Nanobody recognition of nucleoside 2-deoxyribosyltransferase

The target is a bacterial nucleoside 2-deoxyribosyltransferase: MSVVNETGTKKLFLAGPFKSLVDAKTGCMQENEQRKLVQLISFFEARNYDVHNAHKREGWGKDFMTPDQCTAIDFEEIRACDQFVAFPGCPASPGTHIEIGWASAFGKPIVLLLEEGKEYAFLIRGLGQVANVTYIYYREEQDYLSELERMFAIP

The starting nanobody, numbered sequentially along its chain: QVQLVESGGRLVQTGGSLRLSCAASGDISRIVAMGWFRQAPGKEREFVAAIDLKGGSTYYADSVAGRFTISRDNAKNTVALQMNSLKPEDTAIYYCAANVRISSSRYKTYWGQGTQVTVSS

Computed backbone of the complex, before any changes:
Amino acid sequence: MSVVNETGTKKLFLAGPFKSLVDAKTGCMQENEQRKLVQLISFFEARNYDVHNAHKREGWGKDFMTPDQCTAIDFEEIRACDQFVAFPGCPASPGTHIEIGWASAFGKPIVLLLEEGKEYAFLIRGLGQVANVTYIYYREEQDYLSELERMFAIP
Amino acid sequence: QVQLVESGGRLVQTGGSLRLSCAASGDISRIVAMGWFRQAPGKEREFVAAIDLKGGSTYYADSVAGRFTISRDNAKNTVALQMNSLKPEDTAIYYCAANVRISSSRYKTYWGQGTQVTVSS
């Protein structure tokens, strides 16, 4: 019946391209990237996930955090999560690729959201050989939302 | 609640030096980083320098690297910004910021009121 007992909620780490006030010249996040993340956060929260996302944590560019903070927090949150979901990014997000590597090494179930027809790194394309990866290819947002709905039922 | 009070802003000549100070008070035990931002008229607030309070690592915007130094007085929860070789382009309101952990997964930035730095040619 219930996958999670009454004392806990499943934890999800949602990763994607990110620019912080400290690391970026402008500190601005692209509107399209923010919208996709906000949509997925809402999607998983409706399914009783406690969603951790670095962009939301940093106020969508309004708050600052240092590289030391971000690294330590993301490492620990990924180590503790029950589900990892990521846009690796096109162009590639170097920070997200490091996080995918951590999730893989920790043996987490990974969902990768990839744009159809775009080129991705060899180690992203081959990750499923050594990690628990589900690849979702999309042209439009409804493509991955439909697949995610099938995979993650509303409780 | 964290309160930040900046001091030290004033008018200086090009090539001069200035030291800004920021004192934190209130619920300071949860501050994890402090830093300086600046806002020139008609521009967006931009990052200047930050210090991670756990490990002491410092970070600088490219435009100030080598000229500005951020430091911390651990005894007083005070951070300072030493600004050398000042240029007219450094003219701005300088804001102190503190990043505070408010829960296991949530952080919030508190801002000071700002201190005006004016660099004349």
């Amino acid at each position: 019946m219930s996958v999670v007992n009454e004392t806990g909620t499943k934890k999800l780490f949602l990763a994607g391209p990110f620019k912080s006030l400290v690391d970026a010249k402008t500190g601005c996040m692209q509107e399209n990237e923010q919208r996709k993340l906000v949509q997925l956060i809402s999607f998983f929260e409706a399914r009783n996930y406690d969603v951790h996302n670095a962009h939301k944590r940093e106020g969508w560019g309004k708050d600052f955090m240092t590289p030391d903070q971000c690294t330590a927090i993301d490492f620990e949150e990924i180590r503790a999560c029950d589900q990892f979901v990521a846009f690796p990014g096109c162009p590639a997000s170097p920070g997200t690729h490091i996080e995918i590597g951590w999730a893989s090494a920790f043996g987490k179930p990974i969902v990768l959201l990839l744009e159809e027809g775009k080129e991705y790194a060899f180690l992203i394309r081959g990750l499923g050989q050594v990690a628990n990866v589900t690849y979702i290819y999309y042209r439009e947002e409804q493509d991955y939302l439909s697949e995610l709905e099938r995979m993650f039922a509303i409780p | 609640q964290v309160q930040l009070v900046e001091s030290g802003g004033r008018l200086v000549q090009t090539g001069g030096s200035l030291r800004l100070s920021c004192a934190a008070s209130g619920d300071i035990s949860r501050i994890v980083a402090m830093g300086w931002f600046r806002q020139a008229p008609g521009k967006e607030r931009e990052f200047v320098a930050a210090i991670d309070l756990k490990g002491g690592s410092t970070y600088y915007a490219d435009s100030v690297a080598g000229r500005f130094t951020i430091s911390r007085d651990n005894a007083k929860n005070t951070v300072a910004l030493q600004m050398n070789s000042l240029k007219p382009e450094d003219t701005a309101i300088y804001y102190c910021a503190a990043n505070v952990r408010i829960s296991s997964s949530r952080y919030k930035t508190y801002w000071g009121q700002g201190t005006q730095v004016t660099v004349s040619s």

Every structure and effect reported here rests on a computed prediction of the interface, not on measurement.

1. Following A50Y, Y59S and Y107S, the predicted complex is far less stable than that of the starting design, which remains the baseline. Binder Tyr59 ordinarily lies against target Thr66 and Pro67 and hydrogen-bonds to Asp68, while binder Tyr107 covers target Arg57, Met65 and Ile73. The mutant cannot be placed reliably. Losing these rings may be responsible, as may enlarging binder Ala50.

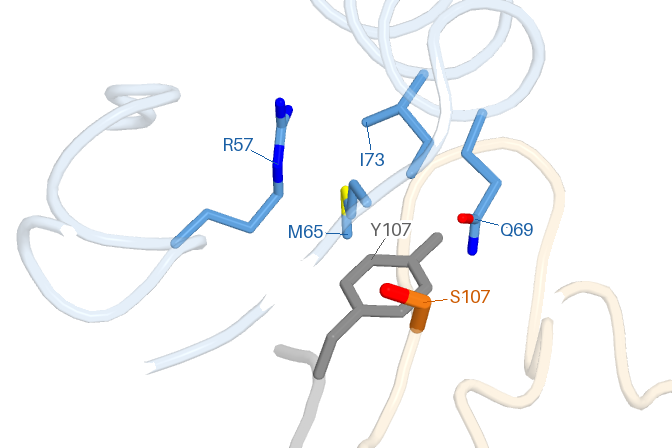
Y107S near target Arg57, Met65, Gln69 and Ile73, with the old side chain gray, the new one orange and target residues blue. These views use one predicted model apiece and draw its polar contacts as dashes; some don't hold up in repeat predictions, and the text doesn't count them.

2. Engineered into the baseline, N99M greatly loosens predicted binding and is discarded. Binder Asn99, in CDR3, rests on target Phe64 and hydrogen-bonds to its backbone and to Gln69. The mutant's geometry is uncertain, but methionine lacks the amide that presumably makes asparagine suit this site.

········

Your objective: Your response should contain each line of the listing in which the word "mutant" occurs.

Output for this exercise:
1. Following A50Y, Y59S and Y107S, the predicted complex is far less stable than that of the starting design, which remains the baseline. Binder Tyr59 ordinarily lies against target Thr66 and Pro67 and hydrogen-bonds to Asp68, while binder Tyr107 covers target Arg57, Met65 and Ile73. The mutant cannot be placed reliably. Losing these rings may be responsible, as may enlarging binder Ala50.
2. Engineered into the baseline, N99M greatly loosens predicted binding and is discarded. Binder Asn99, in CDR3, rests on target Phe64 and hydrogen-bonds to its backbone and to Gln69. The mutant's geometry is uncertain, but methionine lacks the amide that presumably makes asparagine suit this site.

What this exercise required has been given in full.